Thursday, November 3, 2011

Cormac McCarthy

The theme I chose to focus on was how he closely relates The Road to his own personal experiences with his son. And trying to express how he protects his son and this idea of what a father son relationship should be like. In a wall street journal interview McCarthy talks about how his son was the co-author because some of the conversations that the boy and the man had in the book are exact conversations that he and his son had. In another part of the interview they ask him why the father and son never say " I love you" if this is supposed to be a love story between the two.
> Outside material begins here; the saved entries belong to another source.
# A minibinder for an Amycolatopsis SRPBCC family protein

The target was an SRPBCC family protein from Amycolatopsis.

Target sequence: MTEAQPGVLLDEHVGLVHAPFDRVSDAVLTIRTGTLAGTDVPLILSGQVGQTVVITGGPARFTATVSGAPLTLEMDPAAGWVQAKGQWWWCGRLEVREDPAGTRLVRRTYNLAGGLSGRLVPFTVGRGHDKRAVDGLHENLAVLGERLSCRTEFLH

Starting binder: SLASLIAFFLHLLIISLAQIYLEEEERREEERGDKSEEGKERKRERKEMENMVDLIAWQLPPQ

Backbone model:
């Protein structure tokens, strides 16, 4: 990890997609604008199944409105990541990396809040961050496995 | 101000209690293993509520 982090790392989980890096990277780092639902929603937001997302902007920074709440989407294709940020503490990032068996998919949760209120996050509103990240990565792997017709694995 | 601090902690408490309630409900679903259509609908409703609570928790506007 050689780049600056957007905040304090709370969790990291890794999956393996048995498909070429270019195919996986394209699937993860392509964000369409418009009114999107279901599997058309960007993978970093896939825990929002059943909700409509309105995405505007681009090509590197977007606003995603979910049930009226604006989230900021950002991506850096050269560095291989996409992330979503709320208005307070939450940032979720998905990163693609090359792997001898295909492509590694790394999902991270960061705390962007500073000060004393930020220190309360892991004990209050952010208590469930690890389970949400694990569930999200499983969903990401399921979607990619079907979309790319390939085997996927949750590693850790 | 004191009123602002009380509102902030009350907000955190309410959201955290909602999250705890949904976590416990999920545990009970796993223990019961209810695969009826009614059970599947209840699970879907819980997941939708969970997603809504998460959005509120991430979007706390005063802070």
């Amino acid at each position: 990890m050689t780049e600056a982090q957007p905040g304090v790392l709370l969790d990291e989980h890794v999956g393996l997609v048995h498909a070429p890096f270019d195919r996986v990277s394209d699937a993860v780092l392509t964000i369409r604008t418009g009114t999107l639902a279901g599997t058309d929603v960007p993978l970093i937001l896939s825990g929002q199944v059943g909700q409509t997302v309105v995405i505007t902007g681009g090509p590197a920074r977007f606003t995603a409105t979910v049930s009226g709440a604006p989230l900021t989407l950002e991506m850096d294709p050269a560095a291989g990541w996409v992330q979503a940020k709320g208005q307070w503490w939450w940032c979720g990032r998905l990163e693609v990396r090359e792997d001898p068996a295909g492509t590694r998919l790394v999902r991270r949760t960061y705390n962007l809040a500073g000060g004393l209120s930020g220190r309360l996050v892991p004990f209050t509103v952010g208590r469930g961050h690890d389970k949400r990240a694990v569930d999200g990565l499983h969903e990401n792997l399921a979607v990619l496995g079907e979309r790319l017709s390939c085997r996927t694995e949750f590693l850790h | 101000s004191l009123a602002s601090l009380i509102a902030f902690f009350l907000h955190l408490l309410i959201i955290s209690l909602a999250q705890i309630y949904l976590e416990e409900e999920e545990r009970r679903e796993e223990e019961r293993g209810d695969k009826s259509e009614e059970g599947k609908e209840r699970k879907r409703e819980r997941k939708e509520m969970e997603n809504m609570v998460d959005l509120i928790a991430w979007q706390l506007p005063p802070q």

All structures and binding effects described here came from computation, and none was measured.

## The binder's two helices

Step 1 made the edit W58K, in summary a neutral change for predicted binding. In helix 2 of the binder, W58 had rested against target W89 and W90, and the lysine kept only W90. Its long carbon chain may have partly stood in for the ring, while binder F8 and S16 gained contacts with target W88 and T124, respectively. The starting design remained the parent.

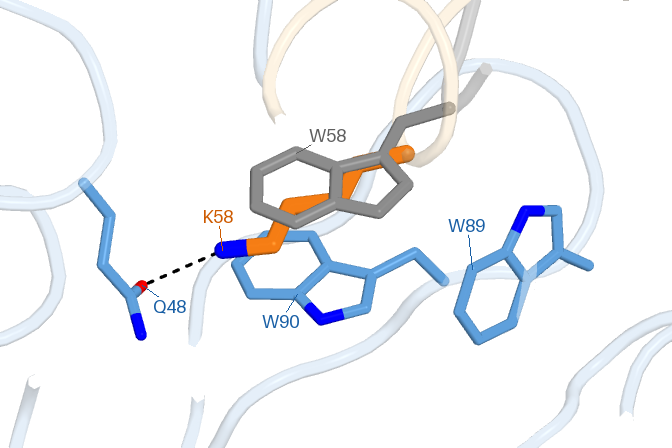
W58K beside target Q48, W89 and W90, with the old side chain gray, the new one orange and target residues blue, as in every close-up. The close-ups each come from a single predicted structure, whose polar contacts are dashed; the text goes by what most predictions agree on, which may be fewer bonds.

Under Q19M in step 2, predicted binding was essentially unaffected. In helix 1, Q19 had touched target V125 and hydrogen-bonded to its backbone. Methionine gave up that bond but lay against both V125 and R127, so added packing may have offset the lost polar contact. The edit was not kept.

And he responded that he thought it wasn't neccesary because it wouldn't add anything to the story, but I thought it was a way to indirectly say that actions speak louder than words and if the book is supposed to show how a father would do anything for his son in any circumstance which it does then there is no need for "I love you". And then also he choses not to give the man and boy names. Before discussion and research I thought that was mainly because the  past has been erased and it is gone now and with that goes your name. I also thought that it represented who you were and gave you an identity and now there is no need because all but a few humans are remaining and no one needs to be able to know who someone else is. But know I know that is somewhat because he wants the father and son to represent him and his son or for that fact any other father and son. McCarthy says that his work is often driven by pain because if you don't have something in the back of your head driving you nuts you might not do anything. So along with the relationships in his personal life McCarthy also displays a sense of dark, violent, and painful periods throughout his books and movies. In No Country for Old Men there is violence, depravity and mayhem as in All the Pretty Horses and Blood Meridian and The Road. But overall I think that Cormac McCarthy tends to make his novels personal and always somehow come back to his interpretation of the west or death or religion etc.

1 comment:

  1. do you think that this, or survival is a more prominent theme in the book?